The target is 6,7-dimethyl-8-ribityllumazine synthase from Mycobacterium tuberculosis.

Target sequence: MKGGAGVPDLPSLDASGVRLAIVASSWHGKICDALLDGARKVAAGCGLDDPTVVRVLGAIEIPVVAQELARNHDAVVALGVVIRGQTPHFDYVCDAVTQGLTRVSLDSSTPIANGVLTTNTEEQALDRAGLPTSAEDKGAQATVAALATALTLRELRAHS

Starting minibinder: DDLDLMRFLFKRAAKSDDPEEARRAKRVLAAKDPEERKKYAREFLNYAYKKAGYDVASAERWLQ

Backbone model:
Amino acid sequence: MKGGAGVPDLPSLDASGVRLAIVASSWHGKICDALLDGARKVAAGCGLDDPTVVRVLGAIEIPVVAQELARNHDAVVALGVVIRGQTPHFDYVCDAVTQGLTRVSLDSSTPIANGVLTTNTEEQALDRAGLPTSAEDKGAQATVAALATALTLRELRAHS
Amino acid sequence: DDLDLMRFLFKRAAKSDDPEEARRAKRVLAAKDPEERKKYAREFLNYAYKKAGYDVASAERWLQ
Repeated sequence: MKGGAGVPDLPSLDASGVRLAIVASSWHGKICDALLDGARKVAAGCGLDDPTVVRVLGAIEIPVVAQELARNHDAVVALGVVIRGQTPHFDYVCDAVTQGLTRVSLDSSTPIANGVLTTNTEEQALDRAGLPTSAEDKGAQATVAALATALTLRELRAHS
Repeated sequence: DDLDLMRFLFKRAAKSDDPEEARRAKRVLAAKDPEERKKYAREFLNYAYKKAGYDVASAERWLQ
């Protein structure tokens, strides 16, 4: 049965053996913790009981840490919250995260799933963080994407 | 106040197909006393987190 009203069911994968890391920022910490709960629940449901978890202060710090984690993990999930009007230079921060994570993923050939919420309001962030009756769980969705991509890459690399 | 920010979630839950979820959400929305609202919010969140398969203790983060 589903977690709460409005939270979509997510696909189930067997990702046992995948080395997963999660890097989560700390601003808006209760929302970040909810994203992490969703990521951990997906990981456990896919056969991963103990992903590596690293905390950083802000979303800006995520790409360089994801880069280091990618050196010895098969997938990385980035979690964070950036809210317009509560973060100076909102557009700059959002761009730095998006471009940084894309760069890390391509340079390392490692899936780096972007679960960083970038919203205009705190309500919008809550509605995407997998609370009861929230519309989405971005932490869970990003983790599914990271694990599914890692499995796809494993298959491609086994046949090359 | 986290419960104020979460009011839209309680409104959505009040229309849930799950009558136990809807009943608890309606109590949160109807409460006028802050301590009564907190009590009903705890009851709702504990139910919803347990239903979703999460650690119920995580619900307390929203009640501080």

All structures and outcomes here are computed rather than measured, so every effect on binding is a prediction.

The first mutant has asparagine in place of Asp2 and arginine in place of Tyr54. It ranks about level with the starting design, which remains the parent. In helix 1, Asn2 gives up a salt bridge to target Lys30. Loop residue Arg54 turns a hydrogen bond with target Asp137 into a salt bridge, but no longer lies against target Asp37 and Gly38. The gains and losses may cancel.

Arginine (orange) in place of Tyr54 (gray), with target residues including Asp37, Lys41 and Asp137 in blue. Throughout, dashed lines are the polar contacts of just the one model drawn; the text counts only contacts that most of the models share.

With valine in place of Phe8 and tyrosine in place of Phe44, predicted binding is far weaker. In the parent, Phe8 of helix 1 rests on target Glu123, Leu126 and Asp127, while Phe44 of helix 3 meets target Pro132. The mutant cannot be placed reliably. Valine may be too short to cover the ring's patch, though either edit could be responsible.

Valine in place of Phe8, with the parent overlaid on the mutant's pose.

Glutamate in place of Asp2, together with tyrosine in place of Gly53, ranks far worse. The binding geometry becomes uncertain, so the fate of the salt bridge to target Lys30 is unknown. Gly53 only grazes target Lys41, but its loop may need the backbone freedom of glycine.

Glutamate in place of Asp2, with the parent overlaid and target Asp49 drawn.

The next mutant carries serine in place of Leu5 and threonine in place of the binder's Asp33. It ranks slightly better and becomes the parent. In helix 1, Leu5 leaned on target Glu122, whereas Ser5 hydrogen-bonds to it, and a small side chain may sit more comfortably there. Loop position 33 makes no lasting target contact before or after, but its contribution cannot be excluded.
━━━━━━
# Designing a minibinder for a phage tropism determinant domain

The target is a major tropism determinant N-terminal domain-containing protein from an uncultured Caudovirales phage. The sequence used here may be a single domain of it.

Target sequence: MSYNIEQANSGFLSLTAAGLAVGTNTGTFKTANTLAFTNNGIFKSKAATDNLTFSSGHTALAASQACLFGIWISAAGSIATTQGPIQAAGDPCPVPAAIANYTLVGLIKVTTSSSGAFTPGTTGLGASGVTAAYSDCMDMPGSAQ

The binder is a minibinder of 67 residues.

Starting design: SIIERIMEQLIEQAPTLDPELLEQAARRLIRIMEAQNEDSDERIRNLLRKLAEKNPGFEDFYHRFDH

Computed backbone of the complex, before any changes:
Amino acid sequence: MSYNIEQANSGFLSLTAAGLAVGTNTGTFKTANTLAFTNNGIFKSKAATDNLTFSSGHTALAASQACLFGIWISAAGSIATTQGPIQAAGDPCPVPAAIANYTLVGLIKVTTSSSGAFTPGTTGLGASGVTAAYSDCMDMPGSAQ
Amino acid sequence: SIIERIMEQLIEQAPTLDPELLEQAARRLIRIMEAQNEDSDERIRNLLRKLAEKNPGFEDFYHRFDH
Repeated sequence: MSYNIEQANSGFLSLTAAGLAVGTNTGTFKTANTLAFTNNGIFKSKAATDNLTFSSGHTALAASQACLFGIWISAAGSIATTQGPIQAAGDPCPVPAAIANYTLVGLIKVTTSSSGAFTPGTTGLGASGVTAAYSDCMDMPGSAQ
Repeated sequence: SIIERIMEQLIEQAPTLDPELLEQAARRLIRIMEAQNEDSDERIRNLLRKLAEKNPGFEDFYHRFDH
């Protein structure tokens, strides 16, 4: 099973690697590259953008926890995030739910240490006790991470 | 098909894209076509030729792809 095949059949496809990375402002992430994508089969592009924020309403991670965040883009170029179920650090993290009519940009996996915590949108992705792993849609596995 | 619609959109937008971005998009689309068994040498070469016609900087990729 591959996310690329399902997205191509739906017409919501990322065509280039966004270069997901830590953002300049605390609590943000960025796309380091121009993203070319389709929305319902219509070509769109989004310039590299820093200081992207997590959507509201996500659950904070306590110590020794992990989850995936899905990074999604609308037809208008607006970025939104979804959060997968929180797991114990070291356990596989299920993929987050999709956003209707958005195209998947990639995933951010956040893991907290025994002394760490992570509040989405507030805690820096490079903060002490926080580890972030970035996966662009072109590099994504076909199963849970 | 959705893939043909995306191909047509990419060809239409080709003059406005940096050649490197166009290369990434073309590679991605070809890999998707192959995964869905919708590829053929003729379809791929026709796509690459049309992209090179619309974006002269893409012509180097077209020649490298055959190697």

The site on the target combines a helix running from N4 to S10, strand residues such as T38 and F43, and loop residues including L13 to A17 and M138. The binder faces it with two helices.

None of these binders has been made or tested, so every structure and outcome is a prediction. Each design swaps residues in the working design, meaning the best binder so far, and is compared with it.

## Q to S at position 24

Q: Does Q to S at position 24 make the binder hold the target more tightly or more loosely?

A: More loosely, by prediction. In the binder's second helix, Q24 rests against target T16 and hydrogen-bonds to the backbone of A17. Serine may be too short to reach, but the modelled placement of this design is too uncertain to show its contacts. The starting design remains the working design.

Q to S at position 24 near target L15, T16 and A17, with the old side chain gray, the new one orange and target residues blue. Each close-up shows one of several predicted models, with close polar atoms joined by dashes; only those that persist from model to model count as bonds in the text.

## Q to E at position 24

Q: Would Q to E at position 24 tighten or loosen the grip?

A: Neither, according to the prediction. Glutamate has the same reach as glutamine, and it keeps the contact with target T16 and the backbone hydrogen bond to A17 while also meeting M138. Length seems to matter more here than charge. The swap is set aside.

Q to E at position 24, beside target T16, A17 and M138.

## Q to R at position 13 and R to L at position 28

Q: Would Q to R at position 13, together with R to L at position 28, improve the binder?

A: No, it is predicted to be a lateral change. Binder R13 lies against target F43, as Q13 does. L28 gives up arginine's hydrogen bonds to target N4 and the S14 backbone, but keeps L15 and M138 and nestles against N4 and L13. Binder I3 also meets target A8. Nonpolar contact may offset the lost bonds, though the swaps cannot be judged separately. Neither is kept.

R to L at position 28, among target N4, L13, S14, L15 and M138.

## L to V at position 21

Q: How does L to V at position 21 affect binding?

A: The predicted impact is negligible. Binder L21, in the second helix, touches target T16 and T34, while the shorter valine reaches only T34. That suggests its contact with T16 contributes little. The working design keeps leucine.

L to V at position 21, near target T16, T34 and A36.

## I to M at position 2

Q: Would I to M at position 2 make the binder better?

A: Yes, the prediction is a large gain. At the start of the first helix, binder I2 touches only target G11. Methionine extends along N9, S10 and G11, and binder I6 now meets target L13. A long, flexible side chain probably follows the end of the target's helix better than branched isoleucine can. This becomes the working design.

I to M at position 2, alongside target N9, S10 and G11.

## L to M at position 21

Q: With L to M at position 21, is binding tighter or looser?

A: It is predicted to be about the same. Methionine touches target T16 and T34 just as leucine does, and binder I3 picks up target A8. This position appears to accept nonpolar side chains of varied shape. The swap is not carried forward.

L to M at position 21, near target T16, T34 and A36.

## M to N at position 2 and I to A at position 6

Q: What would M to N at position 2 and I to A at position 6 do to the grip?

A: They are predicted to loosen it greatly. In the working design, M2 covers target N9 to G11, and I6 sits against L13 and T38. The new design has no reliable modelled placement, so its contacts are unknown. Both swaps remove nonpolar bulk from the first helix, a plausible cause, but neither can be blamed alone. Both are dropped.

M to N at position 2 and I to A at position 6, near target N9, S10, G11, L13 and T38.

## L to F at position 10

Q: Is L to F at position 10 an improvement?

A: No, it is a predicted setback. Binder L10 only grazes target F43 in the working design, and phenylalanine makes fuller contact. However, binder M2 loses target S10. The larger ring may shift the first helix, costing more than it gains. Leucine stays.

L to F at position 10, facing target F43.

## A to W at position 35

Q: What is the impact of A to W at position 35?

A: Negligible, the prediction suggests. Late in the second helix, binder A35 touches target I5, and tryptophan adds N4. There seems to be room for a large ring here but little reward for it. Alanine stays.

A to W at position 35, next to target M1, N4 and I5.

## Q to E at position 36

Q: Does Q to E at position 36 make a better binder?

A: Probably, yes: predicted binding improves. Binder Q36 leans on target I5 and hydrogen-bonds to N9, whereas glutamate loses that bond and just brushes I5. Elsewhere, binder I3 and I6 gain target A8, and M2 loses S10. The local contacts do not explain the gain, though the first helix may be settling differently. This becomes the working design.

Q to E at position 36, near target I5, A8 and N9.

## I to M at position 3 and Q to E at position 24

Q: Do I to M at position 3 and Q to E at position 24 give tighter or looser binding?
━━━━━━
EXERCISE OBJECTIVE →
Everything from the line with "## I to M at position 2" through the line with "G11, L13 and T38." in the listing above must be retyped exactly, with nothing added.

TASK OUTPUT →
## I to M at position 2

Q: Would I to M at position 2 make the binder better?

A: Yes, the prediction is a large gain. At the start of the first helix, binder I2 touches only target G11. Methionine extends along N9, S10 and G11, and binder I6 now meets target L13. A long, flexible side chain probably follows the end of the target's helix better than branched isoleucine can. This becomes the working design.

I to M at position 2, alongside target N9, S10 and G11.

## L to M at position 21

Q: With L to M at position 21, is binding tighter or looser?

A: It is predicted to be about the same. Methionine touches target T16 and T34 just as leucine does, and binder I3 picks up target A8. This position appears to accept nonpolar side chains of varied shape. The swap is not carried forward.

L to M at position 21, near target T16, T34 and A36.

## M to N at position 2 and I to A at position 6

Q: What would M to N at position 2 and I to A at position 6 do to the grip?

A: They are predicted to loosen it greatly. In the working design, M2 covers target N9 to G11, and I6 sits against L13 and T38. The new design has no reliable modelled placement, so its contacts are unknown. Both swaps remove nonpolar bulk from the first helix, a plausible cause, but neither can be blamed alone. Both are dropped.

M to N at position 2 and I to A at position 6, near target N9, S10, G11, L13 and T38.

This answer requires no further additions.